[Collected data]
------------

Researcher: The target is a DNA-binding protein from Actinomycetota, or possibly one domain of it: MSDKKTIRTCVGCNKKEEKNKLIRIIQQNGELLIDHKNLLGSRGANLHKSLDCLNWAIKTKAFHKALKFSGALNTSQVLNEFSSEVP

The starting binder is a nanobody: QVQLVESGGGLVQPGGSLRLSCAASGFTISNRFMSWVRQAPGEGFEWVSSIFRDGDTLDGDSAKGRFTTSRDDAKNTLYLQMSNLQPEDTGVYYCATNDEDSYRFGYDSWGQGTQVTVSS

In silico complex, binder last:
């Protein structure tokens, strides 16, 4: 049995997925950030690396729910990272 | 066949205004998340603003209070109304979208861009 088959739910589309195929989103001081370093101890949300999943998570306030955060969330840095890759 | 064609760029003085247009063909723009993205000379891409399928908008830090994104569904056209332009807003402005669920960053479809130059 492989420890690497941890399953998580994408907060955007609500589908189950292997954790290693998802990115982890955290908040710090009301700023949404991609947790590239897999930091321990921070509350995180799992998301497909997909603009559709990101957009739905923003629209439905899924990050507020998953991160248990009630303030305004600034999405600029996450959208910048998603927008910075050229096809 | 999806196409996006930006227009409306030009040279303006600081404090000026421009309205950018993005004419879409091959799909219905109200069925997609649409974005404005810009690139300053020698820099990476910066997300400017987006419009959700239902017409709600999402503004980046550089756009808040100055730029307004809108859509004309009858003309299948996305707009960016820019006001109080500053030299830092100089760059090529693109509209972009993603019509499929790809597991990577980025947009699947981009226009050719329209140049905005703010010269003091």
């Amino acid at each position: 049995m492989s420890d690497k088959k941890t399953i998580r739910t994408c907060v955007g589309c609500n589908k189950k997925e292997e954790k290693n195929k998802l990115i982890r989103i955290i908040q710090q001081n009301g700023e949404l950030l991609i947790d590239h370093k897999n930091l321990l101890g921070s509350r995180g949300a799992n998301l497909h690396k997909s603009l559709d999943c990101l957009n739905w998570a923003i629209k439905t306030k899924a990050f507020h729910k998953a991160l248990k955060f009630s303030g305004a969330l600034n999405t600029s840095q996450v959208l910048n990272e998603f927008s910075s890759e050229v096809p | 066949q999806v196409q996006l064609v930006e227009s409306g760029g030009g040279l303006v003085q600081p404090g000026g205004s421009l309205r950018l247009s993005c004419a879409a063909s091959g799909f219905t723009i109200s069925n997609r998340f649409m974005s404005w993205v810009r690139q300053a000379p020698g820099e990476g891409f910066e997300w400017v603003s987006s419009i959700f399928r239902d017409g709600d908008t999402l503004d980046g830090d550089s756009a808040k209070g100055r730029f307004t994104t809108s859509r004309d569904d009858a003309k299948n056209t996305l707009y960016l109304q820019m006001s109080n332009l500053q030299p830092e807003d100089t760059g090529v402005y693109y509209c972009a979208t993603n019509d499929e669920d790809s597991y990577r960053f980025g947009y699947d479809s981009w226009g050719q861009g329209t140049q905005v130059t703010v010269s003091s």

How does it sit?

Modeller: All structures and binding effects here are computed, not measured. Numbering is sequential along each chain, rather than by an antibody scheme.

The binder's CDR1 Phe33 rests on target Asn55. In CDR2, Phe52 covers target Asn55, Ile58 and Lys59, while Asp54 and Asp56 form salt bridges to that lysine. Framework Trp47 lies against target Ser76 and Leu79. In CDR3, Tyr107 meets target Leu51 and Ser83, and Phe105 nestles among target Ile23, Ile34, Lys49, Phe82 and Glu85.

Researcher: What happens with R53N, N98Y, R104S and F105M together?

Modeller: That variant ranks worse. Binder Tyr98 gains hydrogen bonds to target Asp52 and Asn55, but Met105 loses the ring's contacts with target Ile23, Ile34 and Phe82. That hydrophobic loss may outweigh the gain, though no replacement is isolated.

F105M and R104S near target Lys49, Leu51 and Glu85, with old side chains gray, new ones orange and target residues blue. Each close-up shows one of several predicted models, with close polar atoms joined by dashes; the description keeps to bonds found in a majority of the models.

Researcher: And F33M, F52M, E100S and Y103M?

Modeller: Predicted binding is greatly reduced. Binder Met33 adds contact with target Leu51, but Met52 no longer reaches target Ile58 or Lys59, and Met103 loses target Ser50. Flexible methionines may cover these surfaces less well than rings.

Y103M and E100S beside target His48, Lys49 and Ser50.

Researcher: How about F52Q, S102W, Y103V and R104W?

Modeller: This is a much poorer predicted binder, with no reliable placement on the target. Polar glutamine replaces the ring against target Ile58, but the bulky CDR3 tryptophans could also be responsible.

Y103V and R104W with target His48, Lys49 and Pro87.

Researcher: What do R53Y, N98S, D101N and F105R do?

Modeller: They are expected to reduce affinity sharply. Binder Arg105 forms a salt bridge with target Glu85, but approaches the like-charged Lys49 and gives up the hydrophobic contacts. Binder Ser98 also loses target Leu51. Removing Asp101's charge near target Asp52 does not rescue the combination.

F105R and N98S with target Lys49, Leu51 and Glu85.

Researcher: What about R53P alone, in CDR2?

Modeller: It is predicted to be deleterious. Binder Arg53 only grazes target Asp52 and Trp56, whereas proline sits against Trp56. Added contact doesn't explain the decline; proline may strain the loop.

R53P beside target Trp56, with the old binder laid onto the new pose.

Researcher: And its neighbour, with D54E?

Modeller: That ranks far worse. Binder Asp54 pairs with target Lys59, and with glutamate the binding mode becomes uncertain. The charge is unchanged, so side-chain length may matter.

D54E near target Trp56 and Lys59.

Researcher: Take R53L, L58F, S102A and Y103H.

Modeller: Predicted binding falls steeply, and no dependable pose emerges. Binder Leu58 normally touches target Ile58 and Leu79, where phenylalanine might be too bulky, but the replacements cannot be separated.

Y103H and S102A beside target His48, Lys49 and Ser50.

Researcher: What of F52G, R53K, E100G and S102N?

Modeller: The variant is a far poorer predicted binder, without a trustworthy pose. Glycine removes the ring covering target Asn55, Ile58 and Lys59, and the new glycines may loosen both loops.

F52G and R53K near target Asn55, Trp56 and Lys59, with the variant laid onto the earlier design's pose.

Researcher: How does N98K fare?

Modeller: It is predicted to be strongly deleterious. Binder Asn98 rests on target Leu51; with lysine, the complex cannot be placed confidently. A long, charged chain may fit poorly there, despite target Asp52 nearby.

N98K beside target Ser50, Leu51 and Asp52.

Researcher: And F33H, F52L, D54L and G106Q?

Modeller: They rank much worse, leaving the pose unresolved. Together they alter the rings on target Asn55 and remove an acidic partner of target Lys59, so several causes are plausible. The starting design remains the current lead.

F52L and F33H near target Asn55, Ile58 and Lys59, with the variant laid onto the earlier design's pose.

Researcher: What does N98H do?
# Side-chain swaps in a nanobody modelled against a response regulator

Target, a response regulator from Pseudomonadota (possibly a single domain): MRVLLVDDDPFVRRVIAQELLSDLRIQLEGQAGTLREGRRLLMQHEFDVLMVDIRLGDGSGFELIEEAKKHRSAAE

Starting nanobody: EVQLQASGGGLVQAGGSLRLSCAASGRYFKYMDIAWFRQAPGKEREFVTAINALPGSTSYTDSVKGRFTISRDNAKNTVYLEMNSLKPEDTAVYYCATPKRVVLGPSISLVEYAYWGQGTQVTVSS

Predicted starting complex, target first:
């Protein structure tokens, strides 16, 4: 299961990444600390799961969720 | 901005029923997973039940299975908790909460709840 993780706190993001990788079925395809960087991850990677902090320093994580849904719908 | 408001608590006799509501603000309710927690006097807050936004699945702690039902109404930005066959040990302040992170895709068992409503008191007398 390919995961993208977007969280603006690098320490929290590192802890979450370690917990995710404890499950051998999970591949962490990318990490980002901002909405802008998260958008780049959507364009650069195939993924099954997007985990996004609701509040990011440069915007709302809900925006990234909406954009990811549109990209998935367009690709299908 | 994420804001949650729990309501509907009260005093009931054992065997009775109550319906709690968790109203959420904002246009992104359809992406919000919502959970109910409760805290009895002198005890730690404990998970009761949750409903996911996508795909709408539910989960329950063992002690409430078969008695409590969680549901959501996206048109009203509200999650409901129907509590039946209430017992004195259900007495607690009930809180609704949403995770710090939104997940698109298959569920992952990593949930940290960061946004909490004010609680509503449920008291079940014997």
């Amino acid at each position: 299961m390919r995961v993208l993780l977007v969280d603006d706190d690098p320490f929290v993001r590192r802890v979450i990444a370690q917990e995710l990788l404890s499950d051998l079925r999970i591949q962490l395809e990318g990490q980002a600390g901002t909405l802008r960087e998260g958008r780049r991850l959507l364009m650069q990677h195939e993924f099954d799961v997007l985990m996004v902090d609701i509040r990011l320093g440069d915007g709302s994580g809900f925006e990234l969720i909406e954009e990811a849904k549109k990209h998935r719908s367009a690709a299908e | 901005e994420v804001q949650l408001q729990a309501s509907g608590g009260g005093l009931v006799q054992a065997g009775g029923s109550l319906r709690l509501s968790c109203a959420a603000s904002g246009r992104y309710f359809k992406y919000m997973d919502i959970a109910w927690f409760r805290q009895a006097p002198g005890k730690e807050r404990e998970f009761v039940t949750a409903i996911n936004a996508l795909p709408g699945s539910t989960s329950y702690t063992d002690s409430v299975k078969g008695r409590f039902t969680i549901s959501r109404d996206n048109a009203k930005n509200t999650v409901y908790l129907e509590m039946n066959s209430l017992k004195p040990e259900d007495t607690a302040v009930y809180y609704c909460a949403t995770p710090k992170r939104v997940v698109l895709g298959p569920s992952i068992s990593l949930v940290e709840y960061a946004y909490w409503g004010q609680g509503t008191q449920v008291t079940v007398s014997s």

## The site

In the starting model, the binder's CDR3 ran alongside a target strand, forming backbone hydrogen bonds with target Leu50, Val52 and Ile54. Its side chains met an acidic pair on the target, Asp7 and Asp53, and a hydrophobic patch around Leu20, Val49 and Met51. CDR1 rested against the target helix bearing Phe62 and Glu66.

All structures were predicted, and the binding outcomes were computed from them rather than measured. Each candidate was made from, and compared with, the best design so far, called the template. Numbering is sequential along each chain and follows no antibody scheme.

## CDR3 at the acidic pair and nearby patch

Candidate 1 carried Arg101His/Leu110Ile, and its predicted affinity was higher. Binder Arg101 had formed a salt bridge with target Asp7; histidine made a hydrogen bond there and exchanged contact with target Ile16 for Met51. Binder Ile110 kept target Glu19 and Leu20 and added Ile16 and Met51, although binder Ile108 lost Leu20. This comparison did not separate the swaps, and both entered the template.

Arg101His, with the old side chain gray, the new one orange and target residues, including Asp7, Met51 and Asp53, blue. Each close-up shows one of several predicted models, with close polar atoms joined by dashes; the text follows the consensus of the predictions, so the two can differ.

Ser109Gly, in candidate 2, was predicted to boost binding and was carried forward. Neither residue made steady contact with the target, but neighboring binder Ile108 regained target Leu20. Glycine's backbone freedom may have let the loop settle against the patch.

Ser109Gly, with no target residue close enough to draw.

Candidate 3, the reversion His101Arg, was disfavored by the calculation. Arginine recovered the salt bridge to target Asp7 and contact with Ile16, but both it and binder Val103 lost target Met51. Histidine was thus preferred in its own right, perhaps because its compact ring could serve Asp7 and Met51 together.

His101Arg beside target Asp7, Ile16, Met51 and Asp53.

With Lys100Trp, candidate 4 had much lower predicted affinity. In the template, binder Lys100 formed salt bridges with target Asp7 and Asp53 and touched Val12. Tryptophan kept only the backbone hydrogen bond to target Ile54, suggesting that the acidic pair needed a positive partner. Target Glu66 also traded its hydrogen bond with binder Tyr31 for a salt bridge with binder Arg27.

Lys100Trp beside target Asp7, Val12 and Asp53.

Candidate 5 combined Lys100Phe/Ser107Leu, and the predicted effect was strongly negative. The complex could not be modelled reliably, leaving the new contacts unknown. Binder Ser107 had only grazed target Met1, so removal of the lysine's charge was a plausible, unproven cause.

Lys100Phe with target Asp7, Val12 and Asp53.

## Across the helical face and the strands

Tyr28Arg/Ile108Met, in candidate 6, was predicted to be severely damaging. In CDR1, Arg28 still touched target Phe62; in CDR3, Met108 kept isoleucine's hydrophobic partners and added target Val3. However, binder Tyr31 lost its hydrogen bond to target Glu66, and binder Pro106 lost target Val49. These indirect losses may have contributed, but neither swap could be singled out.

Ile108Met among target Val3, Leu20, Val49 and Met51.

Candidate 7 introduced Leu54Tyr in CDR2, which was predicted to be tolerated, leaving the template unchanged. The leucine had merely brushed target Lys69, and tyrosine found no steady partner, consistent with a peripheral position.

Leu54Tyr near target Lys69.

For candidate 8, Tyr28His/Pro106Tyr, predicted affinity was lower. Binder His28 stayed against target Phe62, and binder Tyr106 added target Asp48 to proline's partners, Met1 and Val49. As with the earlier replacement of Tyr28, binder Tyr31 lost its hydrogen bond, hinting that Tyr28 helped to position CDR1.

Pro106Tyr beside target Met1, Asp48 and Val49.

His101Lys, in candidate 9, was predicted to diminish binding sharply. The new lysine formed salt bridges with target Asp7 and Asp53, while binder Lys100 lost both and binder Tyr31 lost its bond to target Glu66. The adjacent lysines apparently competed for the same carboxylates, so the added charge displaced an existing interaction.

------------

◆ Problem: Above are some lines. Repeat exactly, and only, those from the line that has "Modeller: They are" through the line that has "Researcher: What of".

◆ Solution:
Modeller: They are expected to reduce affinity sharply. Binder Arg105 forms a salt bridge with target Glu85, but approaches the like-charged Lys49 and gives up the hydrophobic contacts. Binder Ser98 also loses target Leu51. Removing Asp101's charge near target Asp52 does not rescue the combination.

F105R and N98S with target Lys49, Leu51 and Glu85.

Researcher: What about R53P alone, in CDR2?

Modeller: It is predicted to be deleterious. Binder Arg53 only grazes target Asp52 and Trp56, whereas proline sits against Trp56. Added contact doesn't explain the decline; proline may strain the loop.

R53P beside target Trp56, with the old binder laid onto the new pose.

Researcher: And its neighbour, with D54E?

Modeller: That ranks far worse. Binder Asp54 pairs with target Lys59, and with glutamate the binding mode becomes uncertain. The charge is unchanged, so side-chain length may matter.

D54E near target Trp56 and Lys59.

Researcher: Take R53L, L58F, S102A and Y103H.

Modeller: Predicted binding falls steeply, and no dependable pose emerges. Binder Leu58 normally touches target Ile58 and Leu79, where phenylalanine might be too bulky, but the replacements cannot be separated.

Y103H and S102A beside target His48, Lys49 and Ser50.

Researcher: What of F52G, R53K, E100G and S102N?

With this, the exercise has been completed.